You still get to sleep at night, and to eat the nice meals that you and your husband prepare. But most of your thoughts, in between, are taken up with the struggle that somehow feels digital rather than real. The horrors dreamed up by someone who seems to understand your worst fears, that make you feel that you can’t turn away.
The TV is off but your phone, minute to minute, is keeping you informed—and you care too much about the world to put your phone down for more than an hour or so. It’s your conscience in your ear, an exigent angel of God, reminding you of your responsibility as a citizen, a mother, a neighbor, a being who owes her existence to our beautiful, imperiled Planet Earth.
USAID—zap! It’s gone.
Ongoing medical research. Measures to improve and promote green energy and mitigate climate change—Bwa-ha-ha-ha-ha, they laugh in classic cartoon villain style, looking and sounding more and more blatantly sinister and ugly.

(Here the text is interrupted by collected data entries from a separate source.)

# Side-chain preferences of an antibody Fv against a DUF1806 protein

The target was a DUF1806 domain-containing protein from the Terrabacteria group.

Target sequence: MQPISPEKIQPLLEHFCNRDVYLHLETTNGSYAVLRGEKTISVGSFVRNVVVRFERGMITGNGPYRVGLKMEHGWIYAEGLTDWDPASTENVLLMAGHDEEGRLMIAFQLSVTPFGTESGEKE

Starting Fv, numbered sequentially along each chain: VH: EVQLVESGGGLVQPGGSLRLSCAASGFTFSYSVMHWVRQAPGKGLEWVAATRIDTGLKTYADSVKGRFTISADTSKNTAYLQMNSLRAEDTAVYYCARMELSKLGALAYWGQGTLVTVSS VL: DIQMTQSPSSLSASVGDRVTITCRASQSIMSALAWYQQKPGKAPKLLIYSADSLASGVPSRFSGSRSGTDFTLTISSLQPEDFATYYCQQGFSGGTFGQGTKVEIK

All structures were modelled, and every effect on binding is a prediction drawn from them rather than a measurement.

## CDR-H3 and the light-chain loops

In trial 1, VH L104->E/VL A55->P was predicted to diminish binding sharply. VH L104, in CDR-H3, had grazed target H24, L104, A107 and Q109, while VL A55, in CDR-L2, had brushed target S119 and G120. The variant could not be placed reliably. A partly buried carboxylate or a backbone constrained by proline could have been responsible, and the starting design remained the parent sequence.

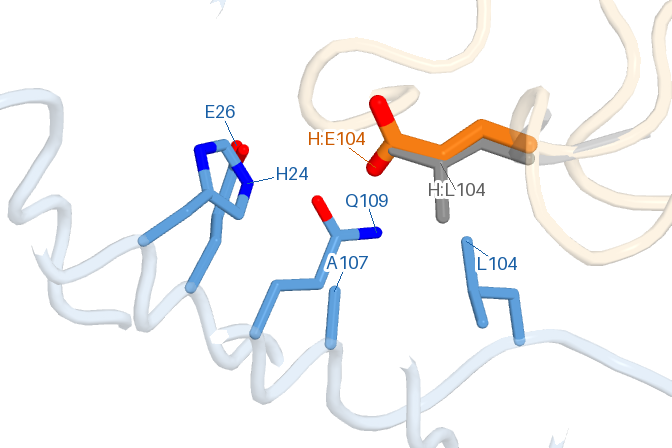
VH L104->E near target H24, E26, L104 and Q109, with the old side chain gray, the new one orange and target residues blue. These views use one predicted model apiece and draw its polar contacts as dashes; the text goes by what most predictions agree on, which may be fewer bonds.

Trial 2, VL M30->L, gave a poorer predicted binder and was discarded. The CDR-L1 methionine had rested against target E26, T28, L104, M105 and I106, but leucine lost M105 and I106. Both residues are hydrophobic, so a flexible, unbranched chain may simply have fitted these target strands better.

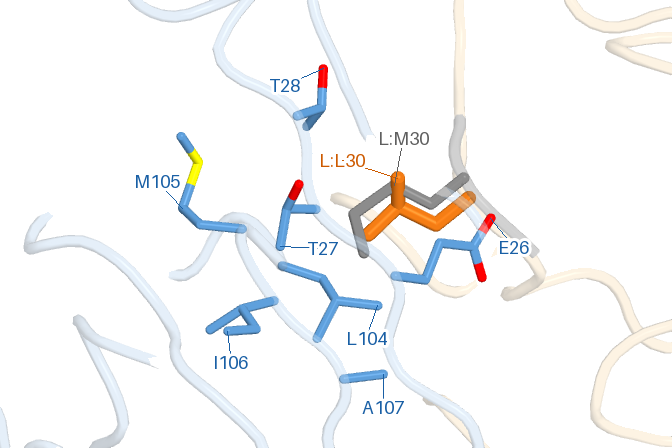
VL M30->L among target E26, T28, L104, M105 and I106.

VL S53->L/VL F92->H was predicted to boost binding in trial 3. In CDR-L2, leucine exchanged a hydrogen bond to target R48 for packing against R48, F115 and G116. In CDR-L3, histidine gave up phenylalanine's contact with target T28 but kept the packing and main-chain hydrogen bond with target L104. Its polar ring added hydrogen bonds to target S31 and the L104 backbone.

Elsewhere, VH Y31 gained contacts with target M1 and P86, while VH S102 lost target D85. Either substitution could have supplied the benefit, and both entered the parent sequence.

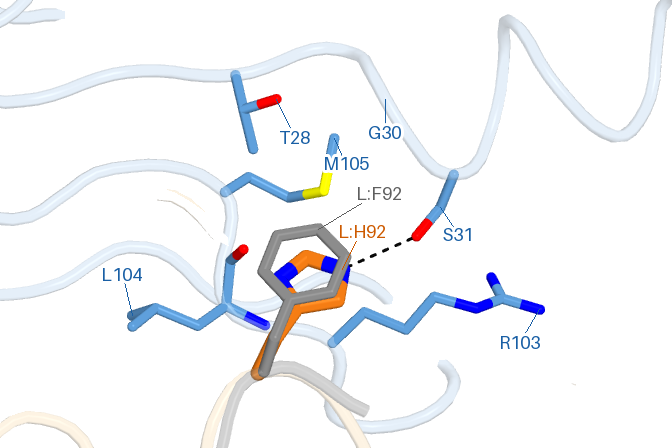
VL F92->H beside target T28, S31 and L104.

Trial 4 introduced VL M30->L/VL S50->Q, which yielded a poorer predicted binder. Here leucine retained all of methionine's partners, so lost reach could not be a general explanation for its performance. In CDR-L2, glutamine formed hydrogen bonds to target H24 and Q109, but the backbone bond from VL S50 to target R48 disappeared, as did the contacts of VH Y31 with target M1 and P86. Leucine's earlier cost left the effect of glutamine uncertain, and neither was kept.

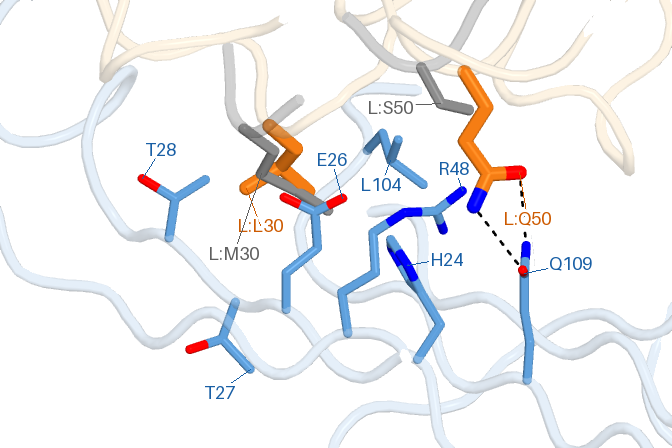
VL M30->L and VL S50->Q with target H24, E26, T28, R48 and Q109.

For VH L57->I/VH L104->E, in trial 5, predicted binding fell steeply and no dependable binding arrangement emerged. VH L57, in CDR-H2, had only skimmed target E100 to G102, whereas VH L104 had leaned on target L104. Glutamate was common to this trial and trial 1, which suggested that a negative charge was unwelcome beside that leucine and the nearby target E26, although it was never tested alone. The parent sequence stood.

A terrified voice inside you whispers, It’s too late! You kept driving your car and sometimes flying in airplanes and using Zip-Lock bags as if none of the depredation had anything to do with you.
You download an app that facilitates making calls to the lawmakers the people of this country elected. You get happiness points when one of them stands up for democracy. Fighting words from Jamie Raskin or A.O.C. A rousing speech from Bernie.
But the bad guys are ascendant and they’re bolder, more cartoonishly evil by the hour. Not bothering to keep their fascistic proclivities under wraps. Nazi salutes that make your blood run cold. Unabashed claims of White Supremacy so deeply distressing that you wish you could change the color of your skin to a nice coppery brown and convince whoever’s looking on social media that you are, in truth and not just in feelings, a Sister.
They have no shame whatsoever about the vulnerable people they intimidate and crush as they bash their way toward their goal, which is no less than what has always been wanted by every major bad guy in history: an outsized share of wealth and power, and everyone else and their dreams be damned.
The bad guys must be defeated, just as Hitler had to be defeated during World War II. The stakes are just as high.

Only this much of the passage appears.